The move, which must be approved by the full board, would raise the maximum by two more pupils, but officials were quick to note that most classes aren't pushing the current limit. The waiver request is meant to address a few classes that have recently exceeded approved numbers by one student.
Missoura Ashe, the executive director for Richmond County elementary schools, said the waiver provides "a safety net" across the board should it be needed and would prevent the system from having to hire extra teachers for the two kindergarten and one English Language Learners classes that have slightly exceeded their limit. Without the waiver, those classes would have to be split.
School board President Marion Barnes said the system is financially strained, "so we don't have any choice" but to ask for the waiver.
Without a waiver or split classes, officials said, the school system's state funding could be diminished for violating maximum class sizes. The waiver request would ask that the allowed maximum sizes be increased from 20 to 22 pupils for kindergarten, 21 to 23 for first through third grades, and 28 to 30 for fourth and fifth grades. As for English Language Learners classes, two more pupils would be allowed beyond the current approved levels for classes with no paraprofessional: 11 for kindergarten through third grade, 14 for grades four through eight and 18 for ninth through 12th. For those with a paraprofessional, the current maximum is 13 for kindergarten through third, 15 for fourth through eighth and 20 for ninth through 12th.
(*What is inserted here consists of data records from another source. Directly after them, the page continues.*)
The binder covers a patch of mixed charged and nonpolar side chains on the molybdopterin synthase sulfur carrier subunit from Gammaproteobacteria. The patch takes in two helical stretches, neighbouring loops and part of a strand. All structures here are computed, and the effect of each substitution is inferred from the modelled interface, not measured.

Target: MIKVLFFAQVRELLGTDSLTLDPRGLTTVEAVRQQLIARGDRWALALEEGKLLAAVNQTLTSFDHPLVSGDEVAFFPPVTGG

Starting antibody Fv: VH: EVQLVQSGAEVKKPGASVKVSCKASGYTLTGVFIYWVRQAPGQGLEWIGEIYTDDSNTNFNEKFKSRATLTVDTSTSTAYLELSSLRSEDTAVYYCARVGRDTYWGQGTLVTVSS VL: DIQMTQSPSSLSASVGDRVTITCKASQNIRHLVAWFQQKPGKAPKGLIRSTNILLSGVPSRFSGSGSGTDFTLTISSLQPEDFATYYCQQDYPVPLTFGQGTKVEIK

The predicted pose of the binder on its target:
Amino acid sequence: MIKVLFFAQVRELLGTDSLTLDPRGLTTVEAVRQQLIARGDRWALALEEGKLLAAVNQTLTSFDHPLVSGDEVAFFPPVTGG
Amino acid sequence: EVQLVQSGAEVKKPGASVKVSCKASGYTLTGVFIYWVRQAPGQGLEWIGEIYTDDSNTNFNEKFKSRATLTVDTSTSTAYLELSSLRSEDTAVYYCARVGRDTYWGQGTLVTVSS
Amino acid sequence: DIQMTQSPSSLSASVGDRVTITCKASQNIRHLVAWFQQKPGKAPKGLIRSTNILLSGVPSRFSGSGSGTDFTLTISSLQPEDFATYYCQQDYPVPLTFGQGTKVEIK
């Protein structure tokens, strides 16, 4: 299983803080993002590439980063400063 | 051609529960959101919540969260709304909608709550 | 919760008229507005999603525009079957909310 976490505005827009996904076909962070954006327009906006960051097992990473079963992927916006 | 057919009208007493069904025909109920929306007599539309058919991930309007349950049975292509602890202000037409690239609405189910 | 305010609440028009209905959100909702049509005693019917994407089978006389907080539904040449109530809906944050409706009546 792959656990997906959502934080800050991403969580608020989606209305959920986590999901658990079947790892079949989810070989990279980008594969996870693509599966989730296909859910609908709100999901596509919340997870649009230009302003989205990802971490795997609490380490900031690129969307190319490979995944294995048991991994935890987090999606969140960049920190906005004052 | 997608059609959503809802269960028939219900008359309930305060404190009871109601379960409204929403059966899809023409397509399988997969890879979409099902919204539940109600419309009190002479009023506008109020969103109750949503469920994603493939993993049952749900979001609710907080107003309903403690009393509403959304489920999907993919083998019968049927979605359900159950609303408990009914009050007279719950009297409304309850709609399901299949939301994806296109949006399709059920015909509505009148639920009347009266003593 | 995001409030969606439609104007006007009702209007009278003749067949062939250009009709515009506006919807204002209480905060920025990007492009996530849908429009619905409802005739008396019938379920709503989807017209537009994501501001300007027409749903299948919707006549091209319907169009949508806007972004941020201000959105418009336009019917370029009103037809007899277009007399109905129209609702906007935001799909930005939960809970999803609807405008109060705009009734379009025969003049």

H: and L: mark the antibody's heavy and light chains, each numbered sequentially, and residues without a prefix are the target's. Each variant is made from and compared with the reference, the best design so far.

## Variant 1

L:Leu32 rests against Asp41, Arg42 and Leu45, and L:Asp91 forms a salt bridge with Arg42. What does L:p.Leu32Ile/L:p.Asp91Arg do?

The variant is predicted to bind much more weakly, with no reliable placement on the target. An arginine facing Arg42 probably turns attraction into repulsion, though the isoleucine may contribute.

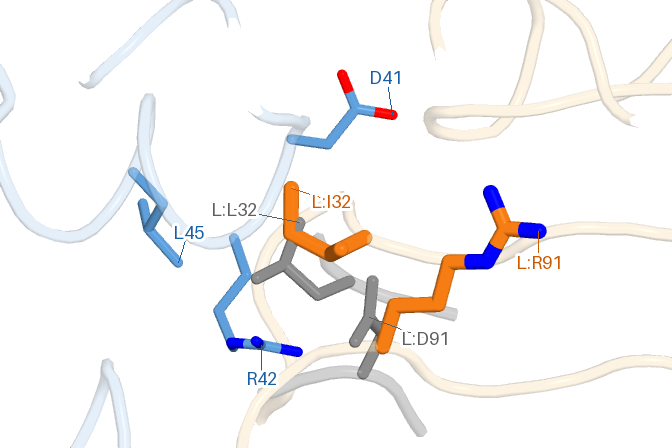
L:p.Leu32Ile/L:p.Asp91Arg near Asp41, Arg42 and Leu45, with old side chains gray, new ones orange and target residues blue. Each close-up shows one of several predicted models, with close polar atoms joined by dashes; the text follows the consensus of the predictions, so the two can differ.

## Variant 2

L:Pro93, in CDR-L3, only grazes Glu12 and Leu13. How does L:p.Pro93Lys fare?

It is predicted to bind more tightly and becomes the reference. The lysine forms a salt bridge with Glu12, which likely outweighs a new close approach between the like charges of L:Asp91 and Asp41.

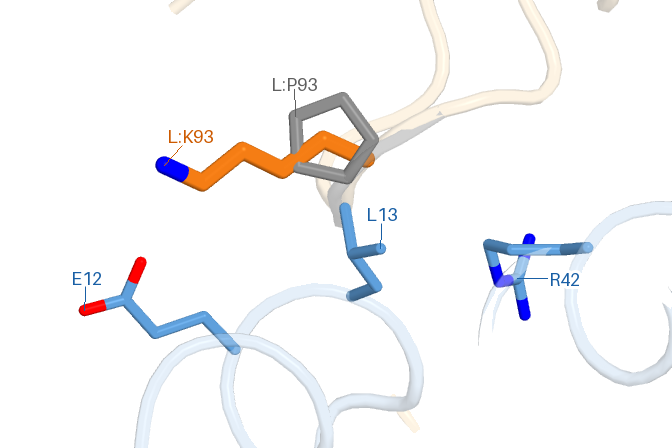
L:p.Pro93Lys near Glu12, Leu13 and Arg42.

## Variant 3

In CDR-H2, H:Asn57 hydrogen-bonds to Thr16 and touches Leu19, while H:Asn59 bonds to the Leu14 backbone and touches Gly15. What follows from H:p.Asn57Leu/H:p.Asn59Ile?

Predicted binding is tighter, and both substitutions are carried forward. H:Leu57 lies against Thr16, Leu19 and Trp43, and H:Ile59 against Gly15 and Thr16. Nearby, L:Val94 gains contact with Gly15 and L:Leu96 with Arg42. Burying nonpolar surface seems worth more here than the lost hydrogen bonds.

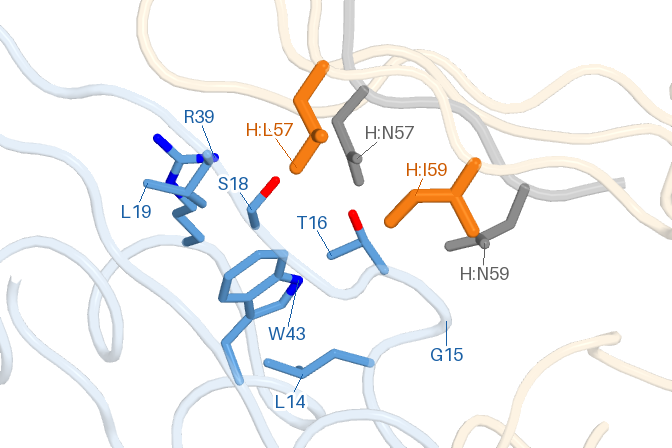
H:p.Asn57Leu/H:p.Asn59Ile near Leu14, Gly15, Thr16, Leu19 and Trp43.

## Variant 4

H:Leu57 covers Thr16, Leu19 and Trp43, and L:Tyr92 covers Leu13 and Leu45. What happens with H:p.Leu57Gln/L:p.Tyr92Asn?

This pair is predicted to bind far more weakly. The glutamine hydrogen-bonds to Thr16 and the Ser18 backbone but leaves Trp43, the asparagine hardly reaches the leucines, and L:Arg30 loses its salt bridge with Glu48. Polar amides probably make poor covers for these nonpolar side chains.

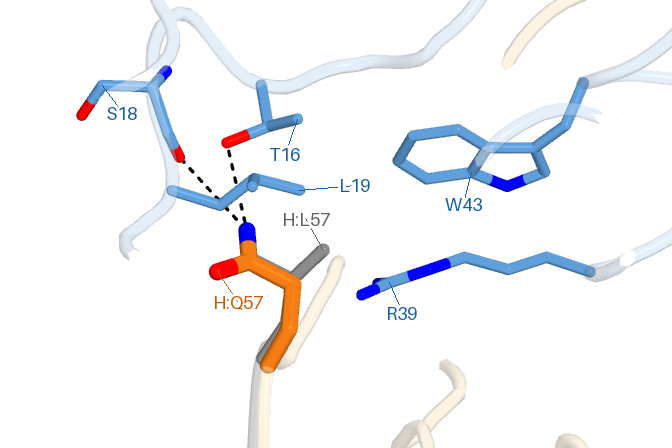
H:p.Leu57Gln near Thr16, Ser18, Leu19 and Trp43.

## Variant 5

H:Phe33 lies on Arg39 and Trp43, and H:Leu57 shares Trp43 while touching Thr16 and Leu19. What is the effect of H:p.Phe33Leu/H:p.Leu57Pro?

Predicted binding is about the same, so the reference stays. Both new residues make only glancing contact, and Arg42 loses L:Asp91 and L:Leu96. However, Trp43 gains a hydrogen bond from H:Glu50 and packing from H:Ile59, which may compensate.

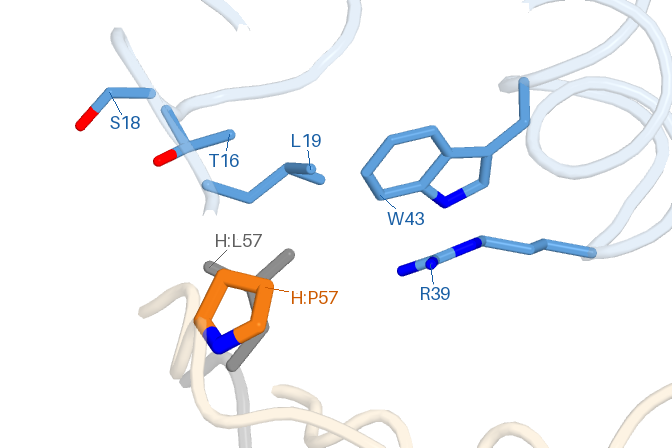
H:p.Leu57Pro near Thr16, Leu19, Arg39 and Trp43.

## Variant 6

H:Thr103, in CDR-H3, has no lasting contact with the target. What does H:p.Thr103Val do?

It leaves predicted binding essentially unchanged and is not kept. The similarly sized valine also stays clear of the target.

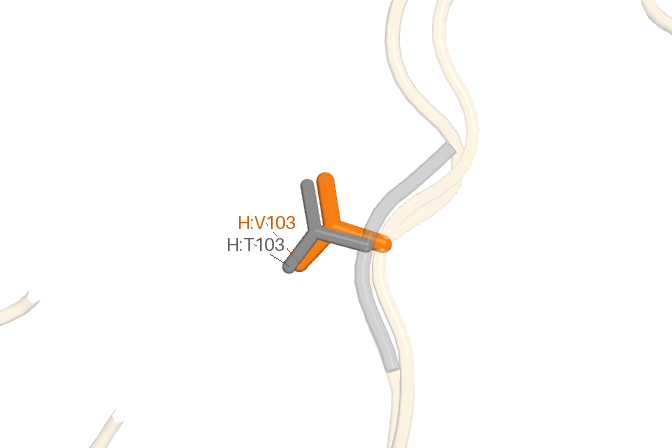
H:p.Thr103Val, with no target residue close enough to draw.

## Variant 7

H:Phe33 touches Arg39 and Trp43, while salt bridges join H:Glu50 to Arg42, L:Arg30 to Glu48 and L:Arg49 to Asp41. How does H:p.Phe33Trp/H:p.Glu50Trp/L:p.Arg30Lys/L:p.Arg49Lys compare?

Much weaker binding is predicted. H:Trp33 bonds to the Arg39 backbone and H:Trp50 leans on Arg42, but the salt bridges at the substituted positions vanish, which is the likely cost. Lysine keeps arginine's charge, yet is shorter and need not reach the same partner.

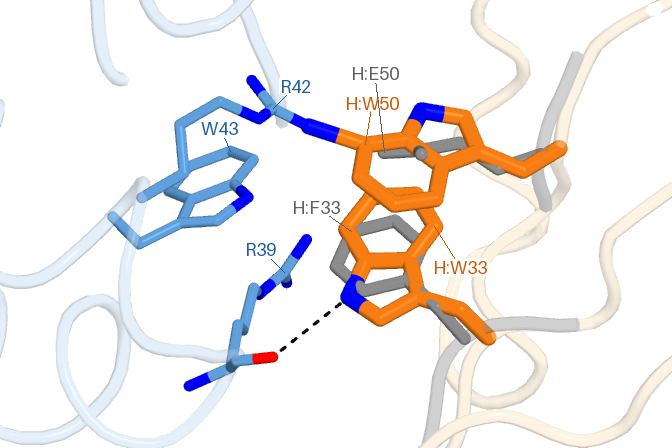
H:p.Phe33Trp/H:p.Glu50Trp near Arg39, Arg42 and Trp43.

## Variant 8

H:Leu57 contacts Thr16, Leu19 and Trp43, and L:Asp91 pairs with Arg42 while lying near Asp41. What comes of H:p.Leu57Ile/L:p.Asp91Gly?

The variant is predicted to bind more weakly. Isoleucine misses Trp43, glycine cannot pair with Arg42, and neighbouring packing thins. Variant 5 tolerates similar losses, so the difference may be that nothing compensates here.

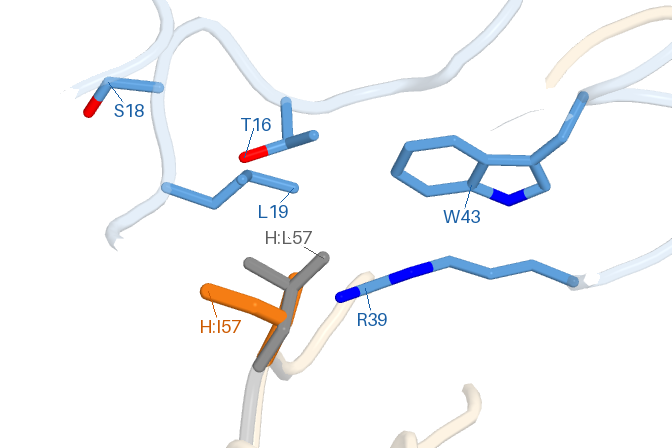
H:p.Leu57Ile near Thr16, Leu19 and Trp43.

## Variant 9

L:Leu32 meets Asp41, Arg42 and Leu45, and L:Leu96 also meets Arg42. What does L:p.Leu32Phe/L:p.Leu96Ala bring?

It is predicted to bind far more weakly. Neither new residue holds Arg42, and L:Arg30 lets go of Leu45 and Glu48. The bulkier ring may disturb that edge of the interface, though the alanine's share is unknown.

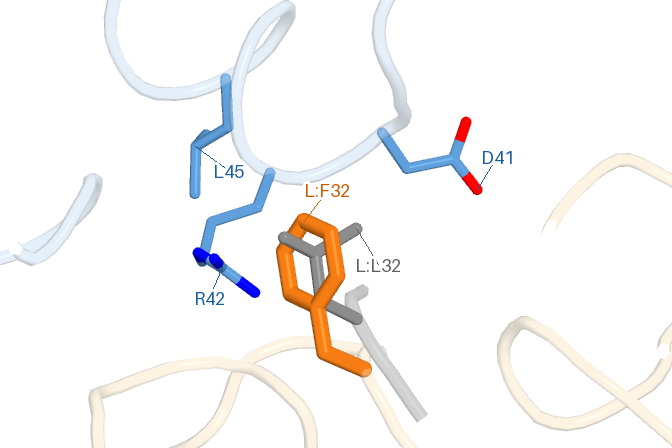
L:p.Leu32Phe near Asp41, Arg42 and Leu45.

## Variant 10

In other action at Tuesday night's meeting, committees:
- Agreed to start an after-school program next month through the group Building Educated Leaders for Life, or BELL. The $770,000 program would include 17 schools and serve more than 500 students three days a week for 2 1/2 hours a day. BELL has agreed to fund $225,000 of the cost, and the 17 schools participating are contributing remaining funds through Title 1 and school-improvement money.
- Agreed to reduce the mileage reimbursement school system employees receive from 55.5 cents per mile to 50 cents.
- Approved a three-year, $1.8 million contract with the company Global Scholar to implement a new information system that would start next school year and consolidate several programs that track student databases. One function of the program allows it to send a text message to parents notifying them whether their child made it to class.
The full board is scheduled to meet Tuesday.